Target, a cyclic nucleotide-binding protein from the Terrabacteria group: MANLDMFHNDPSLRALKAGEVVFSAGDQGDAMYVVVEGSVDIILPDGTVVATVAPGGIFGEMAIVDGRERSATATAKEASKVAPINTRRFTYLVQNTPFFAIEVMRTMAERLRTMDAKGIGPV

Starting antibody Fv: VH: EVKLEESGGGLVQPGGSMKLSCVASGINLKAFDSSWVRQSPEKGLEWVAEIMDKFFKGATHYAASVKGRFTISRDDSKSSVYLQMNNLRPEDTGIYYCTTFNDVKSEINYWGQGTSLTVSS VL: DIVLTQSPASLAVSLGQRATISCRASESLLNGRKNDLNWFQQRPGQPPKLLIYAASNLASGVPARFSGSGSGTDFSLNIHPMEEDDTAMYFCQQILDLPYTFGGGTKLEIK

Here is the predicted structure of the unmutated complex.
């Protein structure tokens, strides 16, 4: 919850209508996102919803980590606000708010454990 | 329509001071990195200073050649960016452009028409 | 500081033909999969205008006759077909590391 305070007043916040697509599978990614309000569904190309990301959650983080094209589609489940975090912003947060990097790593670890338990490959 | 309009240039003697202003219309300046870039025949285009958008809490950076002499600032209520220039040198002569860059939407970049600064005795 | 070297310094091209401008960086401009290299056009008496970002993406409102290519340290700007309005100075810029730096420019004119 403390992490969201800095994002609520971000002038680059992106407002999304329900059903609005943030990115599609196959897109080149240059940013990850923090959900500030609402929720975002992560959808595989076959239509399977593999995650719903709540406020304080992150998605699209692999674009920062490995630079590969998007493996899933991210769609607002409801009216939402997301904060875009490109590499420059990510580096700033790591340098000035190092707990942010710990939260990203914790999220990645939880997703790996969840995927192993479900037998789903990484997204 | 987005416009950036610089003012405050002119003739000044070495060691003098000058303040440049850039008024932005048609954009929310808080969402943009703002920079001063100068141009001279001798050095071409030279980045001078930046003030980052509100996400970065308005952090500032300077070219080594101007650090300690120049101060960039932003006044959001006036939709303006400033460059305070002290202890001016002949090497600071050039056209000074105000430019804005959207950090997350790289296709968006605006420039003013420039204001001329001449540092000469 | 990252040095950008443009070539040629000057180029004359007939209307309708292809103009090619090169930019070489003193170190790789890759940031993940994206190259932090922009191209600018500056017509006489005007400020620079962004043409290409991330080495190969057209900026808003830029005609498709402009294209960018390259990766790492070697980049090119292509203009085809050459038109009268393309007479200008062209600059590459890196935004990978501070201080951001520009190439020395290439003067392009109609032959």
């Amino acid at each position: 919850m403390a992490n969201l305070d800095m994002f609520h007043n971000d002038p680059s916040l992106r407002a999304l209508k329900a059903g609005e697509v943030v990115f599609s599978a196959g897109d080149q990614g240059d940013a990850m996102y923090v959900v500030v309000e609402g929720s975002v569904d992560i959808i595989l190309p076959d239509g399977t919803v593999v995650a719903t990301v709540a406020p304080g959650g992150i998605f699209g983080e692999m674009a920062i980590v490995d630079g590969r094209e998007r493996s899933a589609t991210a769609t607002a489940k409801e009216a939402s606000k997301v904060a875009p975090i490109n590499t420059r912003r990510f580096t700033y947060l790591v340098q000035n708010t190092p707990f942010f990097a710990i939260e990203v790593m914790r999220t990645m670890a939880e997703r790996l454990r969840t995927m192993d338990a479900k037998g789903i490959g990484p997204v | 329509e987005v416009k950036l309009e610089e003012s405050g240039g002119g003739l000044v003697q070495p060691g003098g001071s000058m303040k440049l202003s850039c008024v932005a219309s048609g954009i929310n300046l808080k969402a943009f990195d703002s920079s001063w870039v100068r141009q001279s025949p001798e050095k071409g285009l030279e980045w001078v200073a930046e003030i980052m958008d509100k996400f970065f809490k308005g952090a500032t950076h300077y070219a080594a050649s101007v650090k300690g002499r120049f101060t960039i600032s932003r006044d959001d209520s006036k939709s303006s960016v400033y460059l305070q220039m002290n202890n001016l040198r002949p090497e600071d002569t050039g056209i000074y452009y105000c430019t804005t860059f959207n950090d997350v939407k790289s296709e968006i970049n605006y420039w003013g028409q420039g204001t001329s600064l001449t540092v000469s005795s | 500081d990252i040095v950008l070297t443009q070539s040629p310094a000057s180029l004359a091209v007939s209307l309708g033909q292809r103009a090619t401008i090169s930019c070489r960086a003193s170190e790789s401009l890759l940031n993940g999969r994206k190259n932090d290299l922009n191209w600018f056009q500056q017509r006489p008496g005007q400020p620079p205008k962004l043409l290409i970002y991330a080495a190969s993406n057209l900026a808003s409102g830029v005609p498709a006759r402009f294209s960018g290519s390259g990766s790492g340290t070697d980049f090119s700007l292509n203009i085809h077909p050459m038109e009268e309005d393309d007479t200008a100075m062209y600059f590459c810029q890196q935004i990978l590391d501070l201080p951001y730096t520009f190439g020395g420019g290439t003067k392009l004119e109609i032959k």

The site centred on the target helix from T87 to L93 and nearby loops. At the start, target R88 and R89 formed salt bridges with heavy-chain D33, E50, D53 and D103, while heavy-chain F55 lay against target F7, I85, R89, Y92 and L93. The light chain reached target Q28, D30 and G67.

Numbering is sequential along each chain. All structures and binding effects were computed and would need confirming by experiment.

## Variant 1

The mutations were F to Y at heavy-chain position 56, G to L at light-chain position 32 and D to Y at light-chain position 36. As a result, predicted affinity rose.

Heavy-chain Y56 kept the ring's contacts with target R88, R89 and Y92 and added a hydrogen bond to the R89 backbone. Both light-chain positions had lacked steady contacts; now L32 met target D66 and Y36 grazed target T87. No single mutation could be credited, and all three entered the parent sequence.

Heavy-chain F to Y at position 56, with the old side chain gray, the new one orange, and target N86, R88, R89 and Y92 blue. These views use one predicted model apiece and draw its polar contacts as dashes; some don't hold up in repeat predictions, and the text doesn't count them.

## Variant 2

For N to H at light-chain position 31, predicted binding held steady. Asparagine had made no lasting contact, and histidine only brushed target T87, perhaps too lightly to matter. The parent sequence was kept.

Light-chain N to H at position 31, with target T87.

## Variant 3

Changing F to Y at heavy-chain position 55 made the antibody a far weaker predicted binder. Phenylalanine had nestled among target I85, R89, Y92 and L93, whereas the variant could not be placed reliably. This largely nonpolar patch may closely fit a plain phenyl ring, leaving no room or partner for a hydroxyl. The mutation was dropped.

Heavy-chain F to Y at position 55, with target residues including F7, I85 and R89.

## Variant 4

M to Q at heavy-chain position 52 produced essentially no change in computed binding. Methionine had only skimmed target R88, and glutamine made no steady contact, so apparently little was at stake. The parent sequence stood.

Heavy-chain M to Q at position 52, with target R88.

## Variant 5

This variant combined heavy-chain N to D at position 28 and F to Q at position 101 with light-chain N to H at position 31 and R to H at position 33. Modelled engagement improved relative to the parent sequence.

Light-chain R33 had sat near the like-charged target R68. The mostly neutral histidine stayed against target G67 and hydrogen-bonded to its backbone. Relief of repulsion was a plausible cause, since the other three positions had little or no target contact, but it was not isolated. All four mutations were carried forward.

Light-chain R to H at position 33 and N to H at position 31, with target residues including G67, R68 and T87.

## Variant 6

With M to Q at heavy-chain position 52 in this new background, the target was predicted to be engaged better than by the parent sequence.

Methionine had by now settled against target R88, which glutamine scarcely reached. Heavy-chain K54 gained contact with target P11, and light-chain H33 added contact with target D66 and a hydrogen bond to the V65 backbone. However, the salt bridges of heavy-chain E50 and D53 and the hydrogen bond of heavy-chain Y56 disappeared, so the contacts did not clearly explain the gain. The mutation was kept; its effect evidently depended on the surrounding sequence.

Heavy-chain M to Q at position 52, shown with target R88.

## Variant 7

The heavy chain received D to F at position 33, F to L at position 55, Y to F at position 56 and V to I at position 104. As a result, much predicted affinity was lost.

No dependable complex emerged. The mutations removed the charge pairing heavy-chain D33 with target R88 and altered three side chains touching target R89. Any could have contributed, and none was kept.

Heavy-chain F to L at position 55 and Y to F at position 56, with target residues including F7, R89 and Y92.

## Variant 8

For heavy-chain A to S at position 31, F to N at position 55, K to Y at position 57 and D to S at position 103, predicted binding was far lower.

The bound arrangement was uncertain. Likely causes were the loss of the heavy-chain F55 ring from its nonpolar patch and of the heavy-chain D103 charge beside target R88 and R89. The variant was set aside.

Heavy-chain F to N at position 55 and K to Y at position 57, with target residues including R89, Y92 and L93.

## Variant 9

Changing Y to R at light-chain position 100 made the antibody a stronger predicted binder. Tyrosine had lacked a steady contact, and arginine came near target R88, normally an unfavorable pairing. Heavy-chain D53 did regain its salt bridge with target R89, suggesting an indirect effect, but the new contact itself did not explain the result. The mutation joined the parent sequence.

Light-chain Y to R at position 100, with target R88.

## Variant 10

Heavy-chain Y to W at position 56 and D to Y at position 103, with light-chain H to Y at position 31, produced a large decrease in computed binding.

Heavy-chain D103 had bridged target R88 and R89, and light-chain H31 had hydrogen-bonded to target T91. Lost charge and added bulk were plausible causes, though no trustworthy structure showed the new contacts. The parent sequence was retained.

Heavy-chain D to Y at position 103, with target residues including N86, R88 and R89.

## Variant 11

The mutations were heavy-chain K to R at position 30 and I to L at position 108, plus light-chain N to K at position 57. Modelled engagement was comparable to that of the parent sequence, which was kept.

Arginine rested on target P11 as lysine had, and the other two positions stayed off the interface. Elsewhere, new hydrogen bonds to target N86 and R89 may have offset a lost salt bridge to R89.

---

Locate the word "engagement" in the entries, and copy every line where it is found.

This variant combined heavy-chain N to D at position 28 and F to Q at position 101 with light-chain N to H at position 31 and R to H at position 33. Modelled engagement improved relative to the parent sequence.
The mutations were heavy-chain K to R at position 30 and I to L at position 108, plus light-chain N to K at position 57. Modelled engagement was comparable to that of the parent sequence, which was kept.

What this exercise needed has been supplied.